Please would they take me there. I pleaded...
But again, no one listens to the person on meds, the crazy person, right?
They slowed, approaching a stop sign, and I drop and rolled out of the vehicle and ran for the nearest petrol station. I hoped, desperately, that someone there would help me....
That someone there would let me make a call.
I could call a friend. I could call my grandparents.... Safety... Sanction. Secure.
But I did not make it before they caught up with me. Kicking and screaming, I refused to be put back in the car. But no one would listen. Against my will, I was forced back into the car and held down so that I could not attempt to make another run for it. I guess they just wanted to drop us off and be rid of us both.
Once there, I refused to go inside the house. I was done. I was done with my hysterical friend. I was done with being forced to do what I did not want to do.
Her boyfriend tried to negotiate with me.
His electric gate, him and a bakkie standing between me and my freedom.
My adrenaline was racing. I was a caged animal.
Wild.
I looked at the walls. Noted the spikes. I would take any way out if it came to that.
I would not step foot in that house. Just try and make me.
Eventually, when he relented and opened the gate, I ran, for as long and as fast as I could.
It was light out. I knew the neighbourhood.
My only fear was that him and his girlfriend, my so-called friend, would come looking for me.
I ran and I walked for two hours, to the furthest friend I could think of…
I don’t know why. I guess I needed to embody my body. To walk it off, as they say.
But more so... Reclaim... Embody the body...Claim back.
But when you tell your story, if people think you are not sane of mind, they will not listen for the nugget of truth in what you are saying. Your narrative, your account of events is not trusted. Freak. Mental. All of it.
I had one friend. One friend.
She knew all she needed to know.
She looked at my frame, the tiny thing that I was then, and she saw it covered in bruises.
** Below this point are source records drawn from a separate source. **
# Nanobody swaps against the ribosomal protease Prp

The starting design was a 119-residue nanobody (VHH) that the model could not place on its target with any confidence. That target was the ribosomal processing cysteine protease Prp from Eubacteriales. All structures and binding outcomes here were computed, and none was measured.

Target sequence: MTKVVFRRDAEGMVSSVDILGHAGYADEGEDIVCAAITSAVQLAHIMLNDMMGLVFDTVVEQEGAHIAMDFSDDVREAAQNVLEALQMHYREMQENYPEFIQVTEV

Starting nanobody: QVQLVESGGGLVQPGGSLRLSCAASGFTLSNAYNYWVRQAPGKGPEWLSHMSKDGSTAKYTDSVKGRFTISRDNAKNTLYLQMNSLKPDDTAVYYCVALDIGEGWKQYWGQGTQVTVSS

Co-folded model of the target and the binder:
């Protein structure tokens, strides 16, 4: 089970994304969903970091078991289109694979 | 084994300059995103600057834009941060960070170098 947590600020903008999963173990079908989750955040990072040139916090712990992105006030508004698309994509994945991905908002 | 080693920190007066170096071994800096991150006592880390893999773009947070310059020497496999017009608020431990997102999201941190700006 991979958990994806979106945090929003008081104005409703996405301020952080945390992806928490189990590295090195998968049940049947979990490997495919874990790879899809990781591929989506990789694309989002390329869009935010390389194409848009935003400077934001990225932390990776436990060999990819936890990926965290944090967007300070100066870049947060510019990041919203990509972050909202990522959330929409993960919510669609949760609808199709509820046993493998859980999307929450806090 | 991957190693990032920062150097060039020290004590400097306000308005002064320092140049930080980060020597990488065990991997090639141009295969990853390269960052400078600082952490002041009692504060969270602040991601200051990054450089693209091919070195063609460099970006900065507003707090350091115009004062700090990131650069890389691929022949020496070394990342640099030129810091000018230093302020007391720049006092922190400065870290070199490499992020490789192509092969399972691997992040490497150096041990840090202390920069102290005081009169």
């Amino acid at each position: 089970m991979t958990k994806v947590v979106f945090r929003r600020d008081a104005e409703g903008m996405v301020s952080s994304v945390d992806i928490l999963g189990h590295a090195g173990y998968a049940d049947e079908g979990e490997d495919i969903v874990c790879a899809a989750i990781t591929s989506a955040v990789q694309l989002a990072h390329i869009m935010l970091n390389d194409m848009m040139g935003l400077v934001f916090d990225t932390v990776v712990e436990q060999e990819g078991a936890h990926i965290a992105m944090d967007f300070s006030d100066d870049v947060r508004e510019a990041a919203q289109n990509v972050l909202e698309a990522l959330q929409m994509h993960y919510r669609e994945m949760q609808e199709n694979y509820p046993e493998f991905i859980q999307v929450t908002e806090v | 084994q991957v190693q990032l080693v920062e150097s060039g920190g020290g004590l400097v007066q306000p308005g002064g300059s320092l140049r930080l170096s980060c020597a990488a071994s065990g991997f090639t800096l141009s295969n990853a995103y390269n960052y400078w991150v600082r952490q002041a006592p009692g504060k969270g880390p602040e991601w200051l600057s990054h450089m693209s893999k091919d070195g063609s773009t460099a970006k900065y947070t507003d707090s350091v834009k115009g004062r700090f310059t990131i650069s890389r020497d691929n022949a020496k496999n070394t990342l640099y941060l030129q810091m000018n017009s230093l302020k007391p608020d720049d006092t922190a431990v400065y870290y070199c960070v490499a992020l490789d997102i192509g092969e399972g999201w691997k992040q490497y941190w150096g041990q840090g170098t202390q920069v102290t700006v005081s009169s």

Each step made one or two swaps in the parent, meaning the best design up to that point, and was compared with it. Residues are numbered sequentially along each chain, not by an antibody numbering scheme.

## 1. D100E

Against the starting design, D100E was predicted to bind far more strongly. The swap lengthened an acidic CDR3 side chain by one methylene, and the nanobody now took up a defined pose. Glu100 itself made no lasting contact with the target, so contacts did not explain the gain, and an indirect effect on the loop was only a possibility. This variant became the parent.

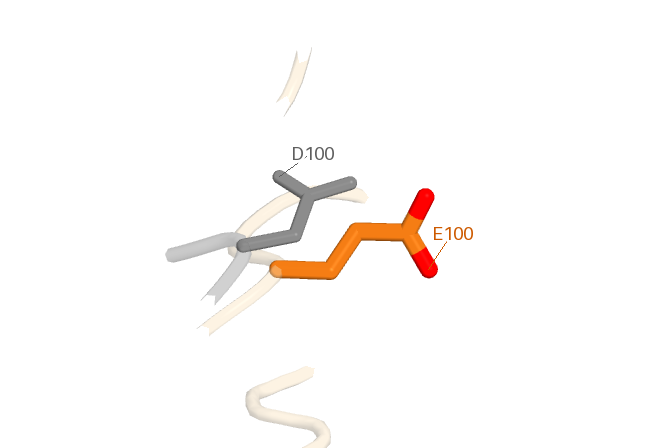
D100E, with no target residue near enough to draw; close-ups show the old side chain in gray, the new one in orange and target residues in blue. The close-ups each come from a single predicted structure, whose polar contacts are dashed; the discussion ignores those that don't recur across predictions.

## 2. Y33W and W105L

She went to that pool bar to confront the two guys.
And man could she handle a bat... If it came to it.
Yes, the manager there on the day told her, the one guy did have something of a penchant for brute force.
But life went on as normal.
Except for the sheer panic I felt for days afterwards every time I had to step into a car.
But it was my fault you see? I was batshit.
And not everyone knows what to do when someone is having a panic attack. Rather just get rid of them as quickly as possible, right?
When someone has lost their mind, they lose all rights to the terms of their own body, you see? Don't you? But it ain't right. Never.
I kept my promise to that girl, a.k.a Kaffir Dog, to organise her 21st and get the funds and do all that needed doing. She even mentioned me in her speech.
Thanks for everything, Jocelyn. We all love you even though you can be totally bipolar sometimes. An awkward laughter in the room. I hadn't been diagnosed yet.
(Watch out for the power of words.)
So you know what?
Today, fuck it. I believe it when I read that people suffering from a mental condition are more likely to be the victims of violence than the perpetrators. And women, well.
That shit is real for me.
Call my narrative compromised. Say whatever you like. I don’t care.
Violence is never okay. Never.
So do better. Be better. And take your sorry excuses elsewhere. They have no place here.